As doctors re-examine many of the basic assumptions and long-held understandings about concussions, research by Children’s Hospital Boston neurologist Alexander Rotenberg, MD, PhD, is shedding light on what happens on a molecular level during brain injuries. For one of his many research studies, his laboratory is working with the Department of Defense on a project designed to help wounded veterans who have suffered from head trauma. As it turns out, a huge percentage of them go on to develop epilepsy; around half of Vietnam veterans developed seizures a few months after severely injuring their heads.
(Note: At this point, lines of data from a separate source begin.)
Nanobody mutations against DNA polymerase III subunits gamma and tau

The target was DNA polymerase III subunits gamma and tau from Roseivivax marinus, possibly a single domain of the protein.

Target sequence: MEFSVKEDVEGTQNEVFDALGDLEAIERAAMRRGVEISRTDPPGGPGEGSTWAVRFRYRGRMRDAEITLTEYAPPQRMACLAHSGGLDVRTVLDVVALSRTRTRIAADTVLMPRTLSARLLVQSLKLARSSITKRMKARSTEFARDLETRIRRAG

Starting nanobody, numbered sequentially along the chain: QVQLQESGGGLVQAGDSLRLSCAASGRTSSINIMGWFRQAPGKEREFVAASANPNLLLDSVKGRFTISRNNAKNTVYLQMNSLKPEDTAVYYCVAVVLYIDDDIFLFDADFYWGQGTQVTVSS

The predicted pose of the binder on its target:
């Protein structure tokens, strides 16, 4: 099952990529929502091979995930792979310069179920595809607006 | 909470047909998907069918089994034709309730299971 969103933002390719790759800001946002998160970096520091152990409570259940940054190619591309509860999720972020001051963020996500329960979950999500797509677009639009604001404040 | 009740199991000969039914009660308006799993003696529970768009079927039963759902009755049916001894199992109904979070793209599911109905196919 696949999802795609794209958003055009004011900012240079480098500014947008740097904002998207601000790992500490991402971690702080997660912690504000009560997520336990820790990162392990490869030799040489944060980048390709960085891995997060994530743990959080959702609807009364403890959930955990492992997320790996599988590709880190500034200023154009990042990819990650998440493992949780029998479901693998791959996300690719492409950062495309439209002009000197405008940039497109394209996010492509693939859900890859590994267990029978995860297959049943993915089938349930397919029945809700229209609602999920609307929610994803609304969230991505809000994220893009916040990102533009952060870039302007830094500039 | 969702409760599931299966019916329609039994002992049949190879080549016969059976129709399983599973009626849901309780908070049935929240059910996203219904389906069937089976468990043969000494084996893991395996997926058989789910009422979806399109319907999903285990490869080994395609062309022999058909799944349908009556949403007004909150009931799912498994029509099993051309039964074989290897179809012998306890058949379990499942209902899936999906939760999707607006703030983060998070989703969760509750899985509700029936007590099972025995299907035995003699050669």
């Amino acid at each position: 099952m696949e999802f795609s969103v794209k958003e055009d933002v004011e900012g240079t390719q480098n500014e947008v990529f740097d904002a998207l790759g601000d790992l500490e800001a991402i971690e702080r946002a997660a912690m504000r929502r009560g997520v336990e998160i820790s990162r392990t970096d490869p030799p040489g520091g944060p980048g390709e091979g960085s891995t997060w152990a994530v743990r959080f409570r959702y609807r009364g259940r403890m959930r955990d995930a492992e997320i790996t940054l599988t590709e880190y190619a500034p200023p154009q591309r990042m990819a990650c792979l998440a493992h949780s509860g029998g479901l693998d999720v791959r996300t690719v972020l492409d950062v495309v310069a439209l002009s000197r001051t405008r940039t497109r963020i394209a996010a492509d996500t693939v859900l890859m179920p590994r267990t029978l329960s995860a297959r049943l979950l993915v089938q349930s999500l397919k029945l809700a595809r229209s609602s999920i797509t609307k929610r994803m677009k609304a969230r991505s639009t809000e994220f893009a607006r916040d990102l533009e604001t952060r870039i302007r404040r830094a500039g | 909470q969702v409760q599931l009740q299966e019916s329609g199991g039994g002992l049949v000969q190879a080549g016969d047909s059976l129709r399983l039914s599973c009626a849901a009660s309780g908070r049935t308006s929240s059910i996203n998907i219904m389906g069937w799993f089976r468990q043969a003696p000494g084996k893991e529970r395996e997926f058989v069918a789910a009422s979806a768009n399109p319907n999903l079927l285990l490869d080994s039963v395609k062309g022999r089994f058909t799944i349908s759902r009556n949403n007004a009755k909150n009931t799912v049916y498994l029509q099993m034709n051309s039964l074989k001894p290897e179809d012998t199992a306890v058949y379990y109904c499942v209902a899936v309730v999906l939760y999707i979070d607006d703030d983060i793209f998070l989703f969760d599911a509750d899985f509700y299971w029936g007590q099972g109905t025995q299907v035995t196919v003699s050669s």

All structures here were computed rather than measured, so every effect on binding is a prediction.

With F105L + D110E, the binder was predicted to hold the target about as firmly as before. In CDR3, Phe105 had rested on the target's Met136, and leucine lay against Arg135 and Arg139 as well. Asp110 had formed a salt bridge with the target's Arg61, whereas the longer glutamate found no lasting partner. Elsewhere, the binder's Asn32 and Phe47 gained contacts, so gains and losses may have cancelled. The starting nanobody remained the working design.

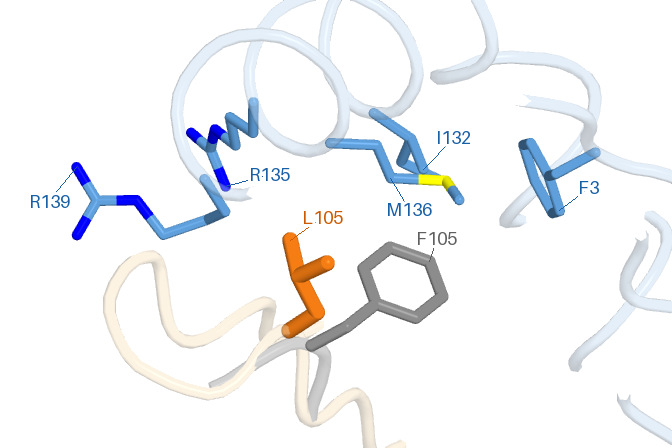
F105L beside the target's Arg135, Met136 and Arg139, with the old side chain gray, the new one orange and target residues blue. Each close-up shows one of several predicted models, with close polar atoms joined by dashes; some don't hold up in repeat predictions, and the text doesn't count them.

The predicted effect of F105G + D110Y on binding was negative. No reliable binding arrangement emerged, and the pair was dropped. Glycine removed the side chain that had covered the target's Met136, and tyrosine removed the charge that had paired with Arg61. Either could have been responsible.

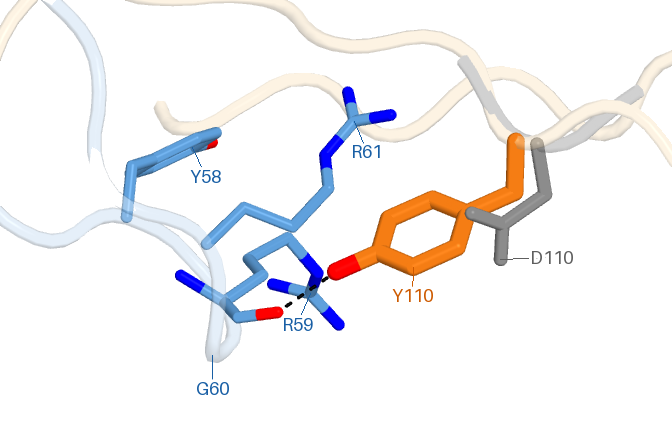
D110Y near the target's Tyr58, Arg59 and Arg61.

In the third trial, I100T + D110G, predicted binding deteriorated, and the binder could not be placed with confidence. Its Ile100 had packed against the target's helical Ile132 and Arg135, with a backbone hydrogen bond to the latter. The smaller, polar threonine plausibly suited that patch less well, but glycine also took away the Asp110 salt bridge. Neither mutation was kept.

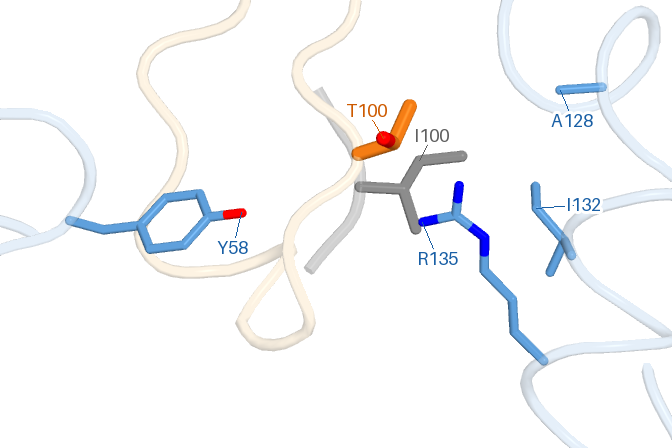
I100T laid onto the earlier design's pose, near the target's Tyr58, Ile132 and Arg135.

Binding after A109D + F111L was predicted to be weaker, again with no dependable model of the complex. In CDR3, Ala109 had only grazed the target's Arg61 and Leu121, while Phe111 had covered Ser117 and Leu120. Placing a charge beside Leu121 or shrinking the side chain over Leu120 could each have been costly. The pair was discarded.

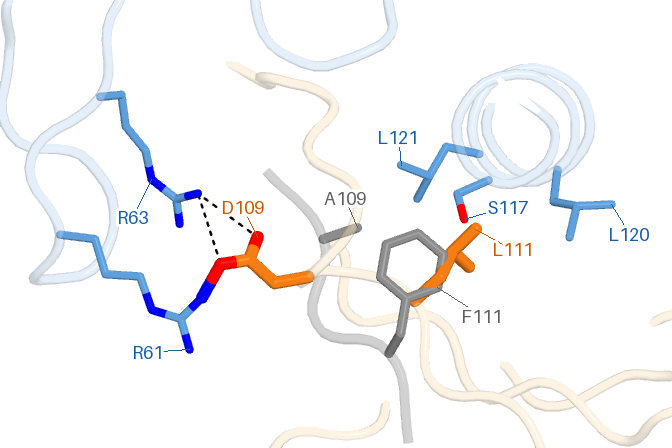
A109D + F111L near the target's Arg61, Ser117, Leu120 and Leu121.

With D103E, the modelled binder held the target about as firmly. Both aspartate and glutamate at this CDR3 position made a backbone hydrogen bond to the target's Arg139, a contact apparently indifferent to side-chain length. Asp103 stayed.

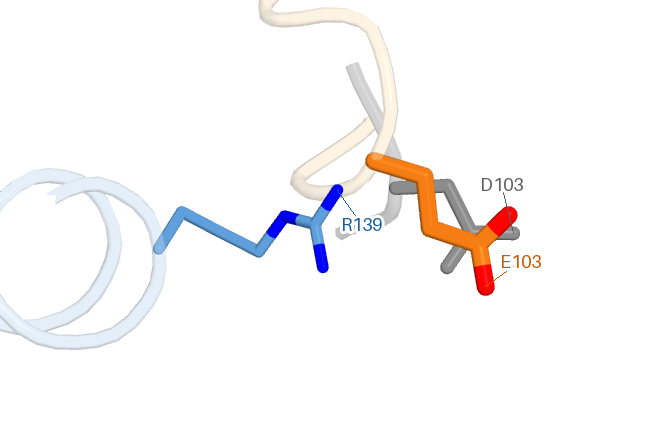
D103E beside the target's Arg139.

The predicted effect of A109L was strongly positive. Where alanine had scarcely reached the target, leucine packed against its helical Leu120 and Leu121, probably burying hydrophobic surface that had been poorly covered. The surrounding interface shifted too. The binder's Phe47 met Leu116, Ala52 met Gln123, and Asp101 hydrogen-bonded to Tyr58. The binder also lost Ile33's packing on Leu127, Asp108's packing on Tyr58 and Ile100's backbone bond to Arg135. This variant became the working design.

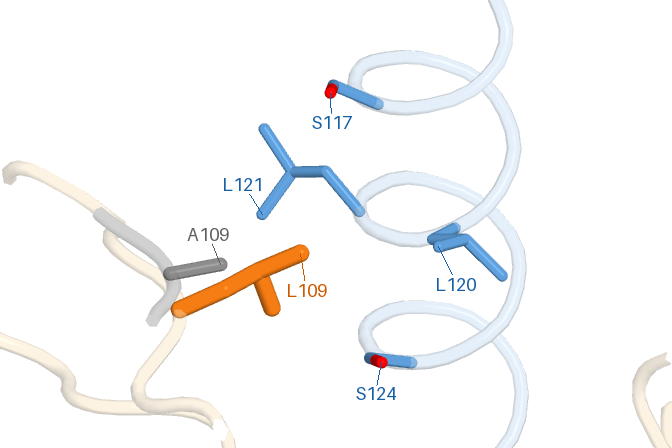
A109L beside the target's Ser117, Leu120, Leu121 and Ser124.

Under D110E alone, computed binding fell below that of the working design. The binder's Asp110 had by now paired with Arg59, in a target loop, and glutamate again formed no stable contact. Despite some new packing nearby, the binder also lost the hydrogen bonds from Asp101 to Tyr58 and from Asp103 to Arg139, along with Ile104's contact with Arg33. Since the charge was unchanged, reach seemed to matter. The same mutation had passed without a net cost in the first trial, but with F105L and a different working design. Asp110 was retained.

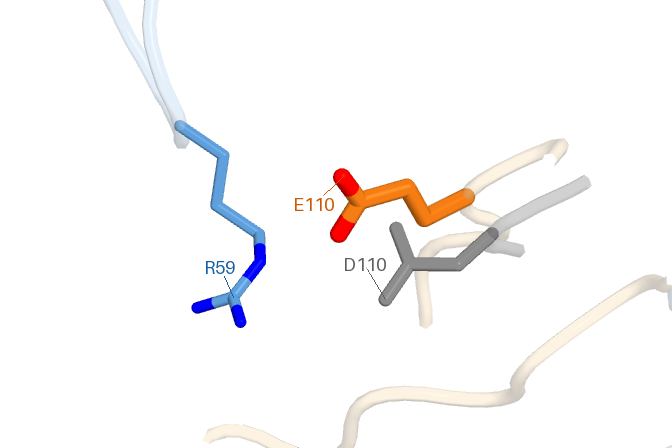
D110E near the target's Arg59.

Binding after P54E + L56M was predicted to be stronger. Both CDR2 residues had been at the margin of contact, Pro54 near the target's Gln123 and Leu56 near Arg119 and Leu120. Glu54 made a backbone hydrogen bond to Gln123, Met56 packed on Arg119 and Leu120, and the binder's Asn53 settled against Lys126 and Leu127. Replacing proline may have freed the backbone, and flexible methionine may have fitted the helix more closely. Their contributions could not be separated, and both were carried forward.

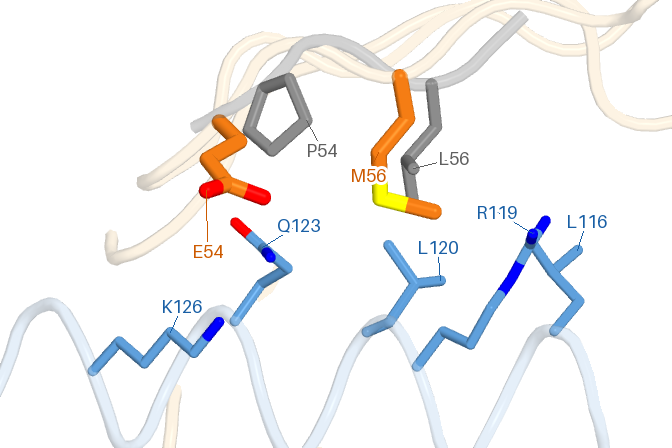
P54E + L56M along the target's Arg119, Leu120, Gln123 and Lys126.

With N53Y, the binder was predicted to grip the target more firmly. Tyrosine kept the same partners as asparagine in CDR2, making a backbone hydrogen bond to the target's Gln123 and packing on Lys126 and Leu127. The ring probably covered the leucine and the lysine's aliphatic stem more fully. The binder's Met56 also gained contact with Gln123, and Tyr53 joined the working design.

Working first with rats, Rotenberg and his team of scientists are examining the chemical changes that accompany brain injury. They’re starting with rats that have had severe head injuries (which are easier to measure) and will gradually lower the threshold to milder and milder head injuries, like concussions. So far, Rotenberg is finding that brain cells often become abnormally active after head trauma in a way that’s similar to the over-activity of cells that cause epileptic seizures. “What we need to answer is, ‘What is the biology going on here?” he says.
Taking it to the next level, Rotenberg is also trying to find out whether he can ward off the negative effects of head injuries—including seizures. Using a method that was recently cleared by the FDA to treat patients with major depression called transcranial magnetic stimulation (TMS), he stimulates rats’ brains through short bursts of electrical energy generated through a powerful magnetic field that passes through the rats’ skin and skulls. This painless, noninvasive brain stimulation can have a regulating effect on the neurons of depressed people, and often leads to dramatic recoveries. “There’s a region in the brain that’s a culprit for mood disorders that gets stimulated by TMS,” Rotenberg says. “Somehow this area is susceptible to TMS, so the treatment affects many different brain disorders. But we have no idea how it works yet.”
It’s clear to Rotenberg that any kind of brain stimulation that causes a lasting change in a patient, from lifting them from a depression to stopping their seizures—has to have somehow changed her brain chemistry. In working to solve the puzzle, he’s detecting changes in the brain that are clearly linked to learning and memory. “We might be able to explain why, of all the many possible symptoms someone could have, memory loss and trouble with attention and learning are among the more prevalent ones after someone hurts her head,” he says. “It could be that they’re related to these changes that we’re seeing.”
While Rotenberg is working exploring what kind of chemical changes he’s inducing with electrical brain stimulation in animal experiments, he’s also using TMS to treat a handful of human patients with epilepsy (read a story and watch a video about one of these patients). So far, he’s found that about half of them respond to the treatment. Sometimes, patients’ seizures have stopped completely and, with regular TMS treatment, haven’t returned. While Rotenberg acknowledges that this is very good news for people with epilepsy, he hopes to close the loop on the perplexing circle of head injuries and epilepsy. “Whether this technique can prevent people with head injuries from developing epilepsy remains to be seen,” he says. “I hope so, but I think we’re just scratching the surface.”